* [Extracted records]
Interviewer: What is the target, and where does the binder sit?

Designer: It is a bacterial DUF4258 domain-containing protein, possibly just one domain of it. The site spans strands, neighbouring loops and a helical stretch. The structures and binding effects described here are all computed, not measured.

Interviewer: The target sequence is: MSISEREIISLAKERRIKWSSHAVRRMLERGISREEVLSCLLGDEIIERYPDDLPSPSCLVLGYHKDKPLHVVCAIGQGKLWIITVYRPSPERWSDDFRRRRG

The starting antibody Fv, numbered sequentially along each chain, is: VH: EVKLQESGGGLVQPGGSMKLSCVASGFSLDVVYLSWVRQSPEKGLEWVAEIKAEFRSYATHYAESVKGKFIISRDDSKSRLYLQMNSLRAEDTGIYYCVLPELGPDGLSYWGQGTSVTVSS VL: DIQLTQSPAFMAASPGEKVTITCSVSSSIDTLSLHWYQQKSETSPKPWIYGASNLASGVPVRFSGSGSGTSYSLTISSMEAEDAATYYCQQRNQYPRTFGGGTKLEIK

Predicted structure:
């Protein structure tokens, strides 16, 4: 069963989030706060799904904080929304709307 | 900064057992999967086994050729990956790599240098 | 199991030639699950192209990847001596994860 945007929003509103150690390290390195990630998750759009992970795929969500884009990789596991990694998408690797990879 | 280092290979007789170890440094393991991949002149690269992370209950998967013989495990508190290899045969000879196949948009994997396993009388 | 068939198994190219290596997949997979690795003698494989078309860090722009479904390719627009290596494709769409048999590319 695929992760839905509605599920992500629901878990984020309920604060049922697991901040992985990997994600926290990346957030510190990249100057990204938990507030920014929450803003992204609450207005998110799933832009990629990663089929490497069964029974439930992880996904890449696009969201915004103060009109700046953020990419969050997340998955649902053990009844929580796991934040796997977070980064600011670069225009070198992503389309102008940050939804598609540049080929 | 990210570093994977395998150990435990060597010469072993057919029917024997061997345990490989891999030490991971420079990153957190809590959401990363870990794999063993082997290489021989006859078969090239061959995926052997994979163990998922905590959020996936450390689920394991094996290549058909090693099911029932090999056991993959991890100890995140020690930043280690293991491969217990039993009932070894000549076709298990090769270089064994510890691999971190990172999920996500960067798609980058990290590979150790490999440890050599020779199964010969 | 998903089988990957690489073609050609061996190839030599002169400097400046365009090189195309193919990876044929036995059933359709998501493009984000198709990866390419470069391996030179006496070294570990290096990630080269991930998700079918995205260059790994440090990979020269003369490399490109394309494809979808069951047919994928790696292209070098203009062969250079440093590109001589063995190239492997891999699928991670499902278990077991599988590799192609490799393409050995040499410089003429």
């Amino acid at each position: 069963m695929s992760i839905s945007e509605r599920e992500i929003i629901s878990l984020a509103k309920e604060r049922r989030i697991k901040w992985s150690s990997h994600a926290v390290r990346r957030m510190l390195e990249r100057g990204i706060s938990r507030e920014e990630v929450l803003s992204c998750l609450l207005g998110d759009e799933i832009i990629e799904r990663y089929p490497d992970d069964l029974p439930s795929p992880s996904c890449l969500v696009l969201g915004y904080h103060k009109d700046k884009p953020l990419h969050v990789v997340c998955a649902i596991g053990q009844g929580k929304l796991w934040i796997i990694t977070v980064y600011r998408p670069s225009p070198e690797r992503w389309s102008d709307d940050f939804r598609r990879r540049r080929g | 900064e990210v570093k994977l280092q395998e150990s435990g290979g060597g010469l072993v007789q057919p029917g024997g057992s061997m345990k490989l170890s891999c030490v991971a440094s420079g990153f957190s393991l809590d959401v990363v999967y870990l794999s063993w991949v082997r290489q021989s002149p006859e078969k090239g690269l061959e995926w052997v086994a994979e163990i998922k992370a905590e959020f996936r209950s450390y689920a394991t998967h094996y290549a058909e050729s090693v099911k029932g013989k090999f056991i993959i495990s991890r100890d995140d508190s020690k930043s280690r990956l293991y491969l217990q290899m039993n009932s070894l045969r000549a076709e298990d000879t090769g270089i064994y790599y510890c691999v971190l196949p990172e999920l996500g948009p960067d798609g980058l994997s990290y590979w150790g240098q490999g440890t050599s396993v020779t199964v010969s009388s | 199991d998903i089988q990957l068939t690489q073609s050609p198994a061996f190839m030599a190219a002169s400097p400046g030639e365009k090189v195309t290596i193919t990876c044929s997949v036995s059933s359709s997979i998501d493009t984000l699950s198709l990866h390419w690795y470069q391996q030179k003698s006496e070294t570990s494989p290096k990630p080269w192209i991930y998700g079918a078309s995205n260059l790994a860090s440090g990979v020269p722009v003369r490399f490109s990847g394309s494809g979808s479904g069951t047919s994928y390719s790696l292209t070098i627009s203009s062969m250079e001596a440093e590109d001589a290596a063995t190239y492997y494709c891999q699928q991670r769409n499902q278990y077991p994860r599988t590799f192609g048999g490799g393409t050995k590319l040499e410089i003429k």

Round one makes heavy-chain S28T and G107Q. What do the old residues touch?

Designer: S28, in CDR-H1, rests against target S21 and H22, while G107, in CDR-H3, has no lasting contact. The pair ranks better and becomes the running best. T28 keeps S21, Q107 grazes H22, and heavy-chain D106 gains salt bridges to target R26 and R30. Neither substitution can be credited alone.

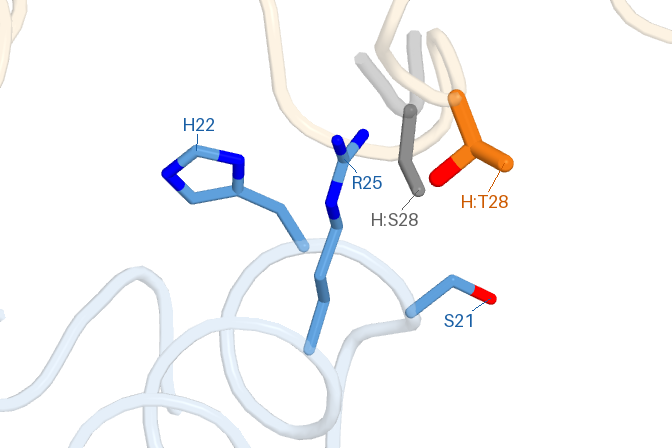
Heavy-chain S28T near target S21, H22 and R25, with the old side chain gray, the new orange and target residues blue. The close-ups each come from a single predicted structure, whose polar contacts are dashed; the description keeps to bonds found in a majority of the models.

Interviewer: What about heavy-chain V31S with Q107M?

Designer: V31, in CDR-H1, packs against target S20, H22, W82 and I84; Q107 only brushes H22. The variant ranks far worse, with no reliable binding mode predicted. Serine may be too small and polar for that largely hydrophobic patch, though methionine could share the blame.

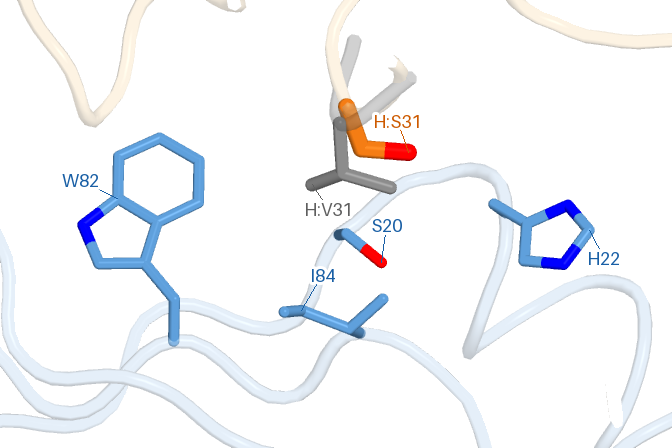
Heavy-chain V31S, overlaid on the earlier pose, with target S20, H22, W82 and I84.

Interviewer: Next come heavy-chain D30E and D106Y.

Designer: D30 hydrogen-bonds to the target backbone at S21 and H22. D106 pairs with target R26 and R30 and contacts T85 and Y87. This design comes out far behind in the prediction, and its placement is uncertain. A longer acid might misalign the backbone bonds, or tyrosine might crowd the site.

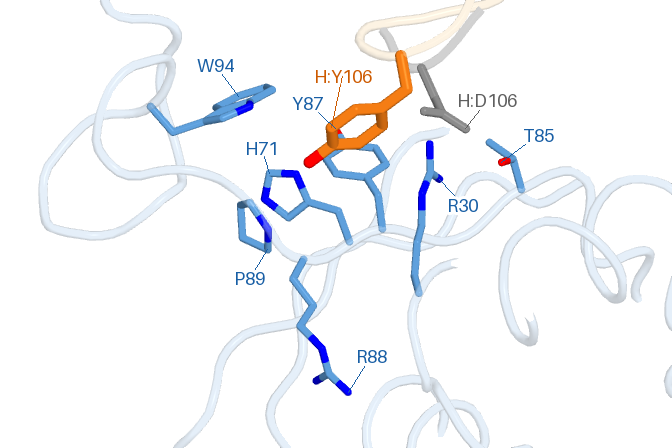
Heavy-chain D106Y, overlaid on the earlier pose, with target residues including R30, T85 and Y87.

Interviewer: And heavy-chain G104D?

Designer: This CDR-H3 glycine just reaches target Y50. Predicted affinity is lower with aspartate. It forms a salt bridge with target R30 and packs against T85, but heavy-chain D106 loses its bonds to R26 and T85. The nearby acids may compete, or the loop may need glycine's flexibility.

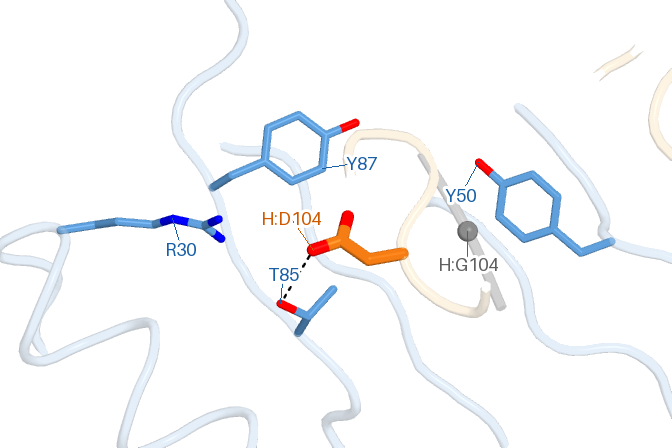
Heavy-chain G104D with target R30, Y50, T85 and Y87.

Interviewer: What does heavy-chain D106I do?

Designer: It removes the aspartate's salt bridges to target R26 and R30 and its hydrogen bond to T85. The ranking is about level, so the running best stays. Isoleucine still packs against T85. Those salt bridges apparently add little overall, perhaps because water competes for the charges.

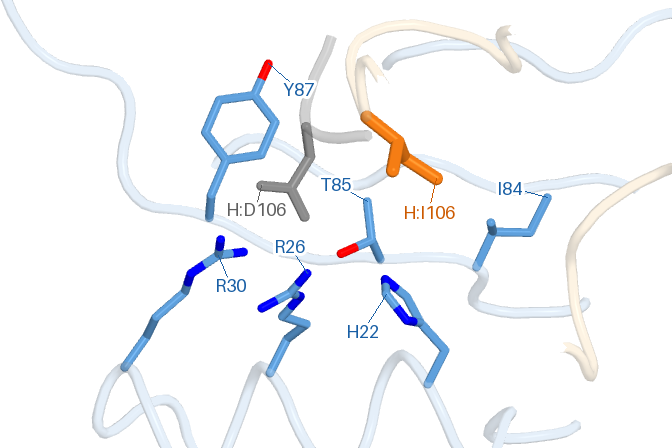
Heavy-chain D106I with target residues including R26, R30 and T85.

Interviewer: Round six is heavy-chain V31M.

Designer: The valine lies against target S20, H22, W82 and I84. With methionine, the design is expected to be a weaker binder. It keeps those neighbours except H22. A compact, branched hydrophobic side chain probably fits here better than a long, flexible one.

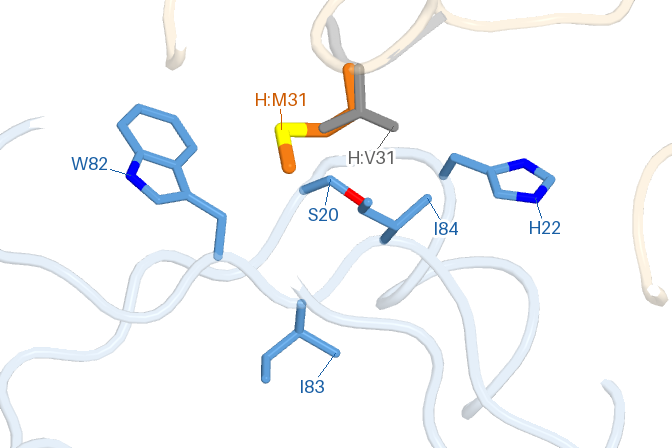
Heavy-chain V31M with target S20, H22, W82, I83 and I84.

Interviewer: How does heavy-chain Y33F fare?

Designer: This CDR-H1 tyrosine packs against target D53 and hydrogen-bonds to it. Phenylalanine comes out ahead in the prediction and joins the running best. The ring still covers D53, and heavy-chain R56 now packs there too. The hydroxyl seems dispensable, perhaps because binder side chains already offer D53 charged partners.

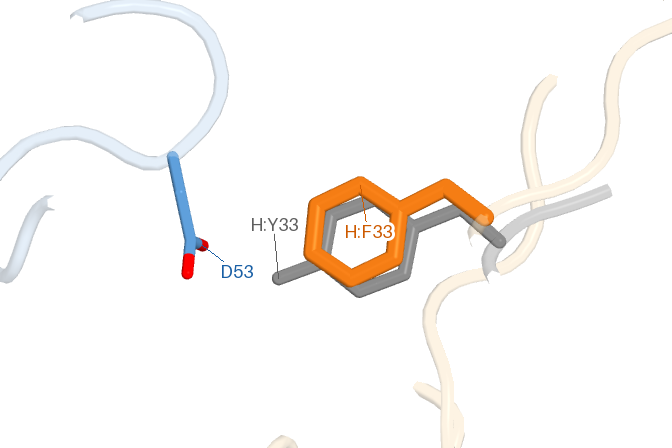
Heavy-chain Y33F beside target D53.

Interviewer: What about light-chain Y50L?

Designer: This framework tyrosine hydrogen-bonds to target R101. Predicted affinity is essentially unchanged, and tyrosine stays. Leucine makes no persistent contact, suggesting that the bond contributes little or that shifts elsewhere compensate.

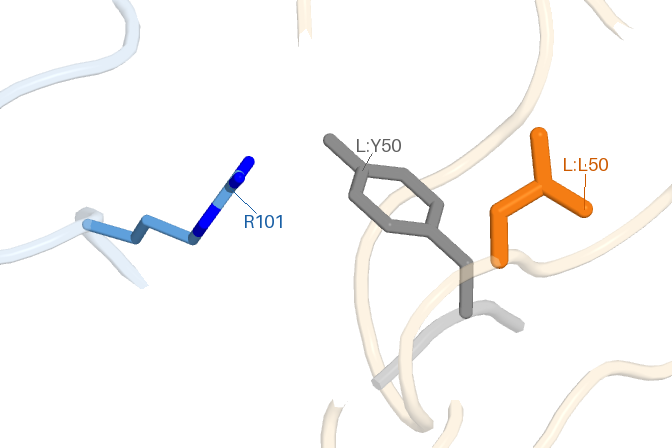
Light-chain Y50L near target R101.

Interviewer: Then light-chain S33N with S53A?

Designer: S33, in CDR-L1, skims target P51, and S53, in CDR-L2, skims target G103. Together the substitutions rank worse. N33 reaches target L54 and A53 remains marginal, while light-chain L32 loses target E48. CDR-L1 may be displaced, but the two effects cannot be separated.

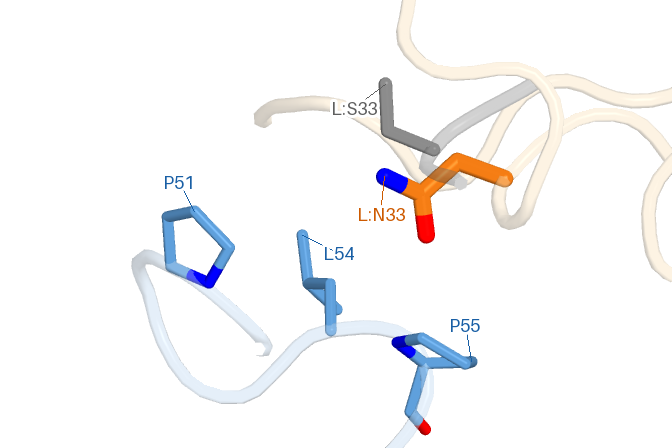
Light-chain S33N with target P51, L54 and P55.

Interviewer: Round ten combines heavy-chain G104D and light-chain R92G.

* [What you should do]
Your answer must be the lines from the one containing "Interviewer: What about light-chain Y50L?" through the final line of the entries, duplicated exactly, with both ends kept and all pictures left out.

* [Output for this task]
Interviewer: What about light-chain Y50L?

Designer: This framework tyrosine hydrogen-bonds to target R101. Predicted affinity is essentially unchanged, and tyrosine stays. Leucine makes no persistent contact, suggesting that the bond contributes little or that shifts elsewhere compensate.

Light-chain Y50L near target R101.

Interviewer: Then light-chain S33N with S53A?

Designer: S33, in CDR-L1, skims target P51, and S53, in CDR-L2, skims target G103. Together the substitutions rank worse. N33 reaches target L54 and A53 remains marginal, while light-chain L32 loses target E48. CDR-L1 may be displaced, but the two effects cannot be separated.

Light-chain S33N with target P51, L54 and P55.

Interviewer: Round ten combines heavy-chain G104D and light-chain R92G.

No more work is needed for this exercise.